Simulation of turbulent flows using an algebraic Reynolds stress model with universal wall functions

The paper explores the application of an Explicit Algebraic Reynolds Stress Model (EARSM) to turbulent flow simulation using universal wall functions. With universal wall functions, friction coefficients and velocity derivatives on a solid wall can be predicted with good accuracy, but the correct application of these functions entails changes in the formulation of turbulence models. Despite the fact that the use of this approach has been well investigated for RANS turbulence models, the question of how to introduce these functions in the EARSM has not been adequately addressed. A detailed consideration shows that in the case of EARSM, application of a coarser near-wall resolution leads to an unsatisfactory accuracy of the Reynolds stress gradient in the areas of rapid change in the velocity field and, as a consequence, to the oscillations of physical quantities in the boundary layer.
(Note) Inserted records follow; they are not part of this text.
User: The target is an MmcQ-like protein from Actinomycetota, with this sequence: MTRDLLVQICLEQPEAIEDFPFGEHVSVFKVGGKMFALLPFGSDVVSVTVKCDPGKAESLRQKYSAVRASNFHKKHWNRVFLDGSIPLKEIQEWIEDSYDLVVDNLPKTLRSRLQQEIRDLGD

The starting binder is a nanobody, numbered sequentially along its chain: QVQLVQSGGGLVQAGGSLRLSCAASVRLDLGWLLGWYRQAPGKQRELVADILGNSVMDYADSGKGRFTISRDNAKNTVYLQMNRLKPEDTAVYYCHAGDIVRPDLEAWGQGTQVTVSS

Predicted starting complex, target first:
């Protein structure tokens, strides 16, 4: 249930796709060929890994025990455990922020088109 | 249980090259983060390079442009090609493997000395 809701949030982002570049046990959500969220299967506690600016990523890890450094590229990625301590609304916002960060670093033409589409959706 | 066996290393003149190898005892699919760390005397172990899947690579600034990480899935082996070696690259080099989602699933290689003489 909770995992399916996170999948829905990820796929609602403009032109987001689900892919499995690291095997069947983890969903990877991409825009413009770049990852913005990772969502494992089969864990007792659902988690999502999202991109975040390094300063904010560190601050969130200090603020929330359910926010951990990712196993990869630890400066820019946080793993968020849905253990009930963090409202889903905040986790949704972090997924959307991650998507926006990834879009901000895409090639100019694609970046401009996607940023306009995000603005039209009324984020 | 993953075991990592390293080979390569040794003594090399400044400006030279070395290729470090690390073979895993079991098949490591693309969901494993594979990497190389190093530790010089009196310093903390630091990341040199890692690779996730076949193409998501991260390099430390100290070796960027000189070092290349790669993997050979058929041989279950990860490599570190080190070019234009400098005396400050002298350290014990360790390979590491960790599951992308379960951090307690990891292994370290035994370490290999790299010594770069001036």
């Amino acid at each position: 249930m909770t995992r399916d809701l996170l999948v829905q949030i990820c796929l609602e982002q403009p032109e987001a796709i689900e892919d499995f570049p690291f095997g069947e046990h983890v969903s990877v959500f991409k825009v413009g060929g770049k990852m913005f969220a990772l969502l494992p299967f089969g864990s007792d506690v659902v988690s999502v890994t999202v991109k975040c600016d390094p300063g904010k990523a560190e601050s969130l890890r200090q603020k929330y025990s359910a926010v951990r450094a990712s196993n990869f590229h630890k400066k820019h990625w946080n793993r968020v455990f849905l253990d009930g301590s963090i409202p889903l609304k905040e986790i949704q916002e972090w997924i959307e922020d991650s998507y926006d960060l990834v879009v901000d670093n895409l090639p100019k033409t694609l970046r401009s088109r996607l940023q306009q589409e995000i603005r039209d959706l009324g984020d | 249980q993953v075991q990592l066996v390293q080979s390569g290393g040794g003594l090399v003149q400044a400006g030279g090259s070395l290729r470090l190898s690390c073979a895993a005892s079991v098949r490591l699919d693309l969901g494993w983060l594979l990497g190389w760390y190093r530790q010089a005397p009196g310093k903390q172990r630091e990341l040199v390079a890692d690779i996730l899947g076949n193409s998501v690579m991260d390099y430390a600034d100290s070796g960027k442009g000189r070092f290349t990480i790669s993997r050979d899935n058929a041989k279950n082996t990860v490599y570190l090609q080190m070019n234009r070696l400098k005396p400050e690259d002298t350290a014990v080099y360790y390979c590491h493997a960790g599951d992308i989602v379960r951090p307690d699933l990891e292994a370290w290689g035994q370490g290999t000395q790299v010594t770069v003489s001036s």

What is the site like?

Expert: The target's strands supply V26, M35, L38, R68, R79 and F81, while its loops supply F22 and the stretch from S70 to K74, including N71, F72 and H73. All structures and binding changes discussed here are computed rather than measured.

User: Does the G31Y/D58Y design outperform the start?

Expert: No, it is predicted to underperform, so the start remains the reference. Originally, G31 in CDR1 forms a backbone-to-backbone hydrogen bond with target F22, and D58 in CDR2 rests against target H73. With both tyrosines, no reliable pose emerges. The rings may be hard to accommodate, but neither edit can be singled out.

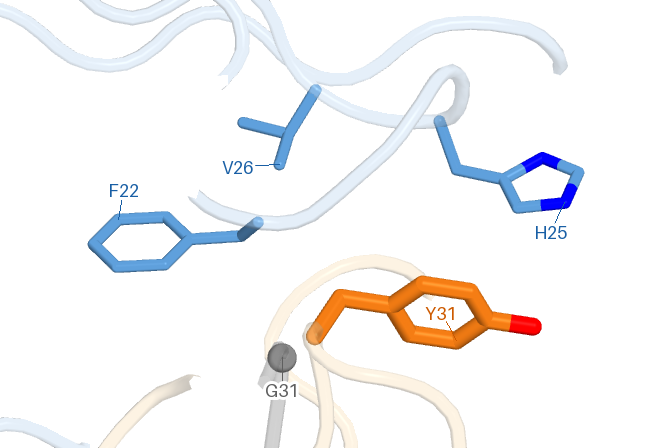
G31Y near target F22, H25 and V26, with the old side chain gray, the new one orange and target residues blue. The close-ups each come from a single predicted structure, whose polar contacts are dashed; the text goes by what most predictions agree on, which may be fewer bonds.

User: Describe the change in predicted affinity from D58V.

The present paper proposes a method for eliminating these oscillations modified by calculating the velocity gradients on the inner faces of computational grid cells. A numerical implementation algorithm for the EARSM model which provides stable computation in the interface and acceptable simulation results on arbitrary unstructured grids with various level of grid-spacing near the rigid surface is presented. The effectiveness of the proposed algorithm is illustrated by solving the problem of turbulent flow over a flat plate. The results show that the algorithm is able to eliminate the spatial oscillations in velocity inside the boundary layer at any type of a grid. The analysis of two problems considering the asymmetrical flow indicates that the application of the developed EARSM algorithm gives a noticeable improvement of simulation results compared with the basic RANS model even in the case of the unstructured grid with arbitrary grid-spacing near the rigid surface.